Concerns have been raised during the past week about a potential "swine flu" pandemic. As of Thursday, the influenza virus, subtype H1N1, had caused at least 109 lab-confirmed cases in the United States and one death: a Mexican boy who became sick while visiting Brownsville, Texas. The emergence of this new strain raises a number of questions for the sporting world. Here are some of those questions and their answers:
What is the "swine flu" virus and why is it causing so much concern?

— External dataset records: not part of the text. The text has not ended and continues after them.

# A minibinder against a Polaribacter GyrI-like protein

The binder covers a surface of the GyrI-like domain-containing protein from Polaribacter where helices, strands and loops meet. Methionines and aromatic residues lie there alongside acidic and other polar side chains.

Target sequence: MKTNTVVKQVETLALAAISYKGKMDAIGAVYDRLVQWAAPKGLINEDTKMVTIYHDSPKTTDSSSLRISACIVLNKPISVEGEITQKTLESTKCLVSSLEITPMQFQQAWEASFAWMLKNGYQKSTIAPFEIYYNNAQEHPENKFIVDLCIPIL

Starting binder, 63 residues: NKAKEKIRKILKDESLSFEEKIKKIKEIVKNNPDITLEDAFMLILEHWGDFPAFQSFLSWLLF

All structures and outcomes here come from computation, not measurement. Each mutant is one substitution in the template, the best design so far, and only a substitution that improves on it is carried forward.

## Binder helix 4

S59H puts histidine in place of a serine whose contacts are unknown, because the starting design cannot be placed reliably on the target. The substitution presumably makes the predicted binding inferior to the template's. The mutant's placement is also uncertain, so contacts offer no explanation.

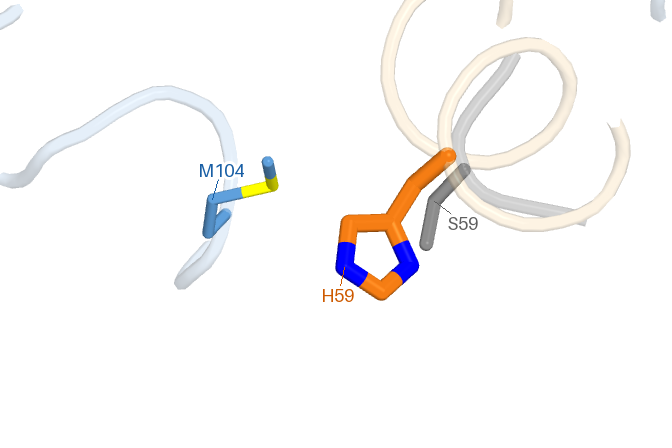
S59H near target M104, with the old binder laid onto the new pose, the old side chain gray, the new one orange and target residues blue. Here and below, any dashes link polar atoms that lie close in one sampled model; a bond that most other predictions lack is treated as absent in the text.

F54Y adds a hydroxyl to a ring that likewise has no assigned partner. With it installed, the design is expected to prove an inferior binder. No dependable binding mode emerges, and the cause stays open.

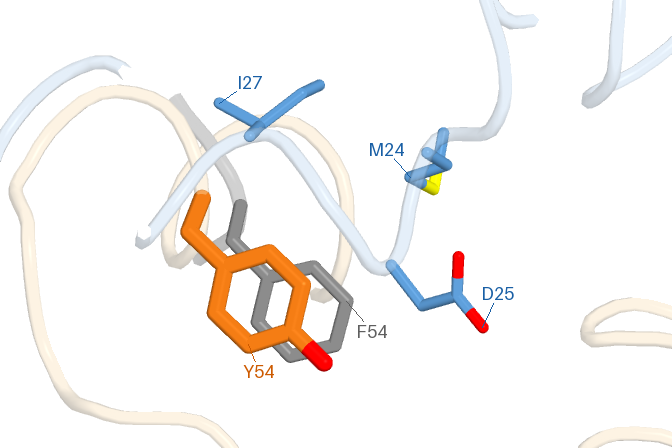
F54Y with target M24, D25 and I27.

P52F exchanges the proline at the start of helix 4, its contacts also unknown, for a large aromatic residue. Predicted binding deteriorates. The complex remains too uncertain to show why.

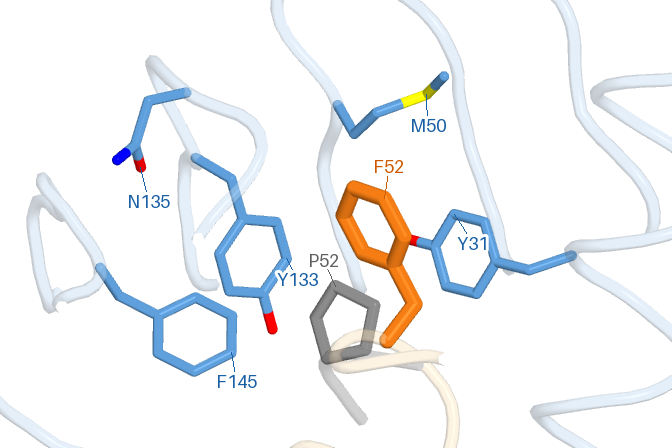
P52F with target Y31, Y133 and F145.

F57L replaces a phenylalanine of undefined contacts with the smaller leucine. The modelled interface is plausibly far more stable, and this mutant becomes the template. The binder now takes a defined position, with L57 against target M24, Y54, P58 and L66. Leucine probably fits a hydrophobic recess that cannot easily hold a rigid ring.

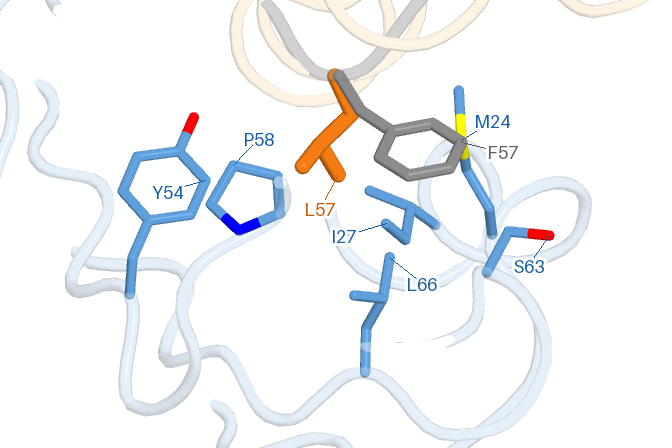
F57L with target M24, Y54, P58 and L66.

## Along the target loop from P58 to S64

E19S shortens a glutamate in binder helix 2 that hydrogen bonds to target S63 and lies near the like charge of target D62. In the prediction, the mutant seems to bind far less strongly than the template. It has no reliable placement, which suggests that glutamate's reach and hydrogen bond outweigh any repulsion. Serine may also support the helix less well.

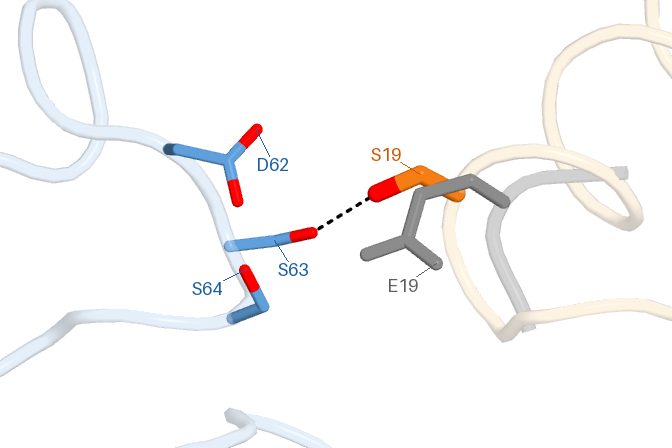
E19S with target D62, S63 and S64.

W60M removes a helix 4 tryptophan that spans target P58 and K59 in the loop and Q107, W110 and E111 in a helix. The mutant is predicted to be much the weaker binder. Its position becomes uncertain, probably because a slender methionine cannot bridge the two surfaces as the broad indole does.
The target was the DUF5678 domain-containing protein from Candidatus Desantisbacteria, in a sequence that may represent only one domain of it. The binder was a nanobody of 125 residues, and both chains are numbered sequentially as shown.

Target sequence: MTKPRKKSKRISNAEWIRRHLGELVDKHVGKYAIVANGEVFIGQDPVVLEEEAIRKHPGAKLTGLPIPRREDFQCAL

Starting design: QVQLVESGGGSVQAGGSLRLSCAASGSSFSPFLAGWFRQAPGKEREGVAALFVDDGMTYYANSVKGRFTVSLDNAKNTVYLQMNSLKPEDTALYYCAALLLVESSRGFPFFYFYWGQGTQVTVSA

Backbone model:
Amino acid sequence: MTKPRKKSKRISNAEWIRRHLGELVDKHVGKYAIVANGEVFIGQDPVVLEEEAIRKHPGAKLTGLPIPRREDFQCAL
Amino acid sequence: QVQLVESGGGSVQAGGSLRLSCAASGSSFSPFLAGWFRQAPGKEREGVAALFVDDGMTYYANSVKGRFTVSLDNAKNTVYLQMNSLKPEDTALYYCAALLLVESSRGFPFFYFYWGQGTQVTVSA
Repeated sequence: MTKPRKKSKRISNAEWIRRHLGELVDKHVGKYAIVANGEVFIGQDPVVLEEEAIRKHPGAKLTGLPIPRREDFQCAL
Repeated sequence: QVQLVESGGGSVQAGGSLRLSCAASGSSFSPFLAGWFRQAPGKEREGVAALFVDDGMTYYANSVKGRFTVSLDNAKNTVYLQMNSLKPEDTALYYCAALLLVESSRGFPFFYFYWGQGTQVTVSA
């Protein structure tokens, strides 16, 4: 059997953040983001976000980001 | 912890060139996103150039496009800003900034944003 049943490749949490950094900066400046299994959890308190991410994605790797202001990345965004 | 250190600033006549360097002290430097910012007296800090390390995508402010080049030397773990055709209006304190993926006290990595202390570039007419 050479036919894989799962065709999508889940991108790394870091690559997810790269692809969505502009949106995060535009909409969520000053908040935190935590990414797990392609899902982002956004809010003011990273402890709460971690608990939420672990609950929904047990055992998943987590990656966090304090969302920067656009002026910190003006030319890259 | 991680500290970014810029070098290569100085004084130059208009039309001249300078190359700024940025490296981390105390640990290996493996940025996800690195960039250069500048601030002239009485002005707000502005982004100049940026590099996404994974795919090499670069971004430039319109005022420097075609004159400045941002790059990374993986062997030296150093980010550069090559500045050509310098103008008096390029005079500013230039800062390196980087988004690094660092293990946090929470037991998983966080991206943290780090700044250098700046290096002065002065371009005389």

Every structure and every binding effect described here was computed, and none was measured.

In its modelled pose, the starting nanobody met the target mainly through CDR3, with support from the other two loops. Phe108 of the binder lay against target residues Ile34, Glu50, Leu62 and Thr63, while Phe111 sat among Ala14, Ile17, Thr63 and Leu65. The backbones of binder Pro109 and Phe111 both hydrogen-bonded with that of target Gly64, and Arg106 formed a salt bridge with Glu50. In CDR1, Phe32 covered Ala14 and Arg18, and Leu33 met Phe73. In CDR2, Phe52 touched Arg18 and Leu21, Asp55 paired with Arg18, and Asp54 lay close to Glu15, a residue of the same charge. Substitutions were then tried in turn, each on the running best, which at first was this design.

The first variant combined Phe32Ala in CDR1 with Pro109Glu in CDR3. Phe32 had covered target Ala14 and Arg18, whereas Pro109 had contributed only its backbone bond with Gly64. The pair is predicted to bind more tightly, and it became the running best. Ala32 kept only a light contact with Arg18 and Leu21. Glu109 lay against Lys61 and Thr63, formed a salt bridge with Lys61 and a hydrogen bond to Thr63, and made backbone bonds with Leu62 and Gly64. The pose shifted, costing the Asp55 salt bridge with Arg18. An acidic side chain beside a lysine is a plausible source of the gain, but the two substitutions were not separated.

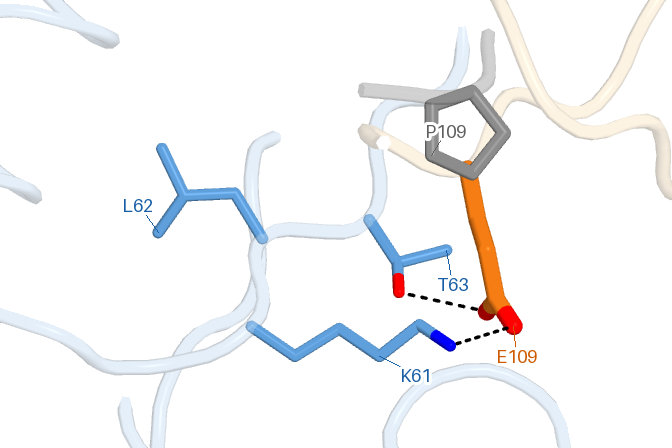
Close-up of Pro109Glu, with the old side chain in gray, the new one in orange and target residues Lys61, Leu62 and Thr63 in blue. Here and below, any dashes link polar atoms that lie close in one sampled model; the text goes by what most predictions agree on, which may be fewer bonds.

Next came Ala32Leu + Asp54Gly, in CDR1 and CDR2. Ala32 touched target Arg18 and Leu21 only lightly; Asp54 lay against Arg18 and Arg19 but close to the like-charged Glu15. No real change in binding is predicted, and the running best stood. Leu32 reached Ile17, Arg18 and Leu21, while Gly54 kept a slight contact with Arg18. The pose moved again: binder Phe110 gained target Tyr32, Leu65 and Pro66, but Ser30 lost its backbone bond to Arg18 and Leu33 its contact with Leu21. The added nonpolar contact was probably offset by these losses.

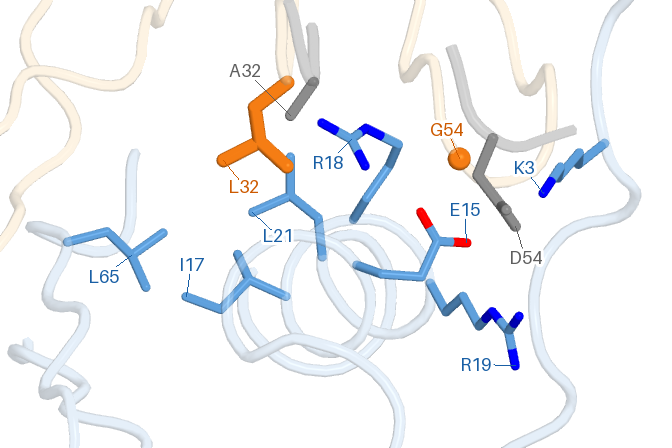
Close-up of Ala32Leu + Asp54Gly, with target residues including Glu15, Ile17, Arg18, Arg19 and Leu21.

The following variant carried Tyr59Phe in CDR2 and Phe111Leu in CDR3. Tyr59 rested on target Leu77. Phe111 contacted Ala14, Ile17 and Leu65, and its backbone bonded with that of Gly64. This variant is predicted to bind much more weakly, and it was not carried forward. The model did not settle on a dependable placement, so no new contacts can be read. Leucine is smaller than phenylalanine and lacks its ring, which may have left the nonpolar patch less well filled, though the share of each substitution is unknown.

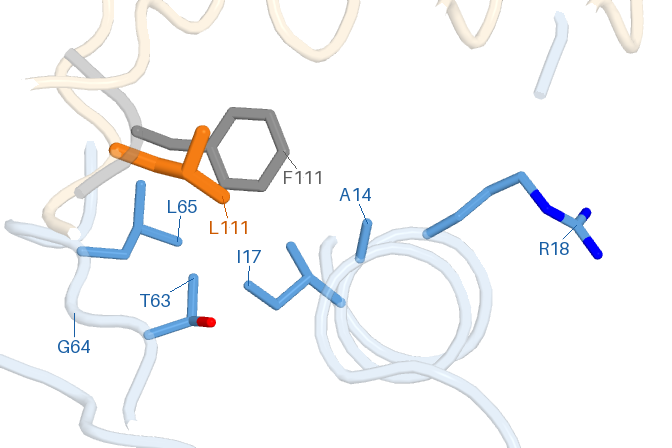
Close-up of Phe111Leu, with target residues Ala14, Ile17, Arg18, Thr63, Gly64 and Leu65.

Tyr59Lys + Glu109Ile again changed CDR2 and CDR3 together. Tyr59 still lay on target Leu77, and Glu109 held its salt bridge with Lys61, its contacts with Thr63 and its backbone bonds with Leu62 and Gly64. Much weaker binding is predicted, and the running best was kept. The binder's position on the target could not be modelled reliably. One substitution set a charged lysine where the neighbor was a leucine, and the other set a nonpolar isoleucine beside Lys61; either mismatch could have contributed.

Taking a step back, this is much like any other virus, any other influenza, with a few differences. It's a new strain, one for which we don't have a vaccine yet. It may be six months before we do, in part because the virus itself is evolving. It's a new type of virus, different than influenza A, and it's somewhat less virulent than others in the winter. The other difference is it's very, very contagious, and may be more so than previous viruses. It's also new to our environment, and we think its origin is in Mexico. We're also seeing it in a pandemic distribution, which is to say they [the World Health Organization] have this alert level Phase 5 because it has spread human-to-human in various countries. So the Center for Disease Control activated emergency operations, and that's why there's so much attention and travel warnings recommending folks not go to Mexico for non-essential travel.
How seriously should athletes and fans take the alerts?
They should take them seriously, but not so seriously that there needs to be any panic. What I'd say to athletes, fans and the general public is, because of its highly contagious nature, it's particularly important for people to be fastidious about hygiene -- namely hand-washing. This virus, while it can be spread airborne or ingested, is primarily spread by contact. It can live on surfaces for even two hours. It's important to remember that the regular flu kills many people during a year, particularly the old and infirm, and the very young. (The CDC estimate that 36,000 Americans die from flu-related causes from the regular strain of the virus each year.) The difference with this strain is that it appears to be particularly prevalent in the healthy, adult population.
What kinds of behaviors would fans exhibit that might increase their chances of getting infected?
Well, a sneeze has been clocked to spray out at up to 100 mph, which means it's easier to dodge a fastball than it is a sneeze. If you're in an arena and someone sneezes behind you, the viral fallout can go up to six feet -- and it comes fast. The takeaway here is you don't want to be next to people who are sneezing, sick and coughing. You can't dodge it. If you're within six feet and you're not protected, or they're not protected, then you're at risk.
What should a coach, parent, or team do if one player comes down with flu-like illness?
If the player has mild symptoms of one or two days in duration, they probably should just treat them symptomatically and isolate them from the remainder of the team. If those symptoms persist or become more pronounced -- cold, malaise, fever, nasal congestion, joint pain, headache, things of those nature -- then they probably should bee seen by a medical professional. The majority of folks who have documented H1N1 do not succumb to it, and in fact have symptoms that are manageable. If it is recognized with the appropriate lab test, it's treated with antivirals. If you're sick, stay home, of course. Most of these illnesses will resolve in a few days and won't require medical attention. Those that are more worrisome that present with joint ache, severe cough, weakness, fatigue, headache, dry cough, sudden fever above 102 -- those that make you nervous about swine flu and are not getting better -- that's when you want to go to a clinic or medical facility, where they're now outfitted with a kit to test for swine flu. That test has to be sent to the CDC.
Should teams traveling now, like NBA and NHL playoff teams, or college teams or even Little League teams, do anything different?
They already should be practicing proper hygiene -- always. When athletes come into contact with each other in training rooms or with other people, they should be particularly careful about washing hands between contact, minimizing contacts and good use of towels and uniforms.
Should people go out and get some sort of antiviral, like Tamiflu (oseltamivir), or Relenza (zanamivir)?
You don't need to get antivirals like Tamiflu prophylactically. Just make sure if you're at an arena or stadium that you wash your hands, and make sure the people working in concessions have gloves and that the areas are clean.
Dr. Michael Kaplan is an ESPN medical analyst.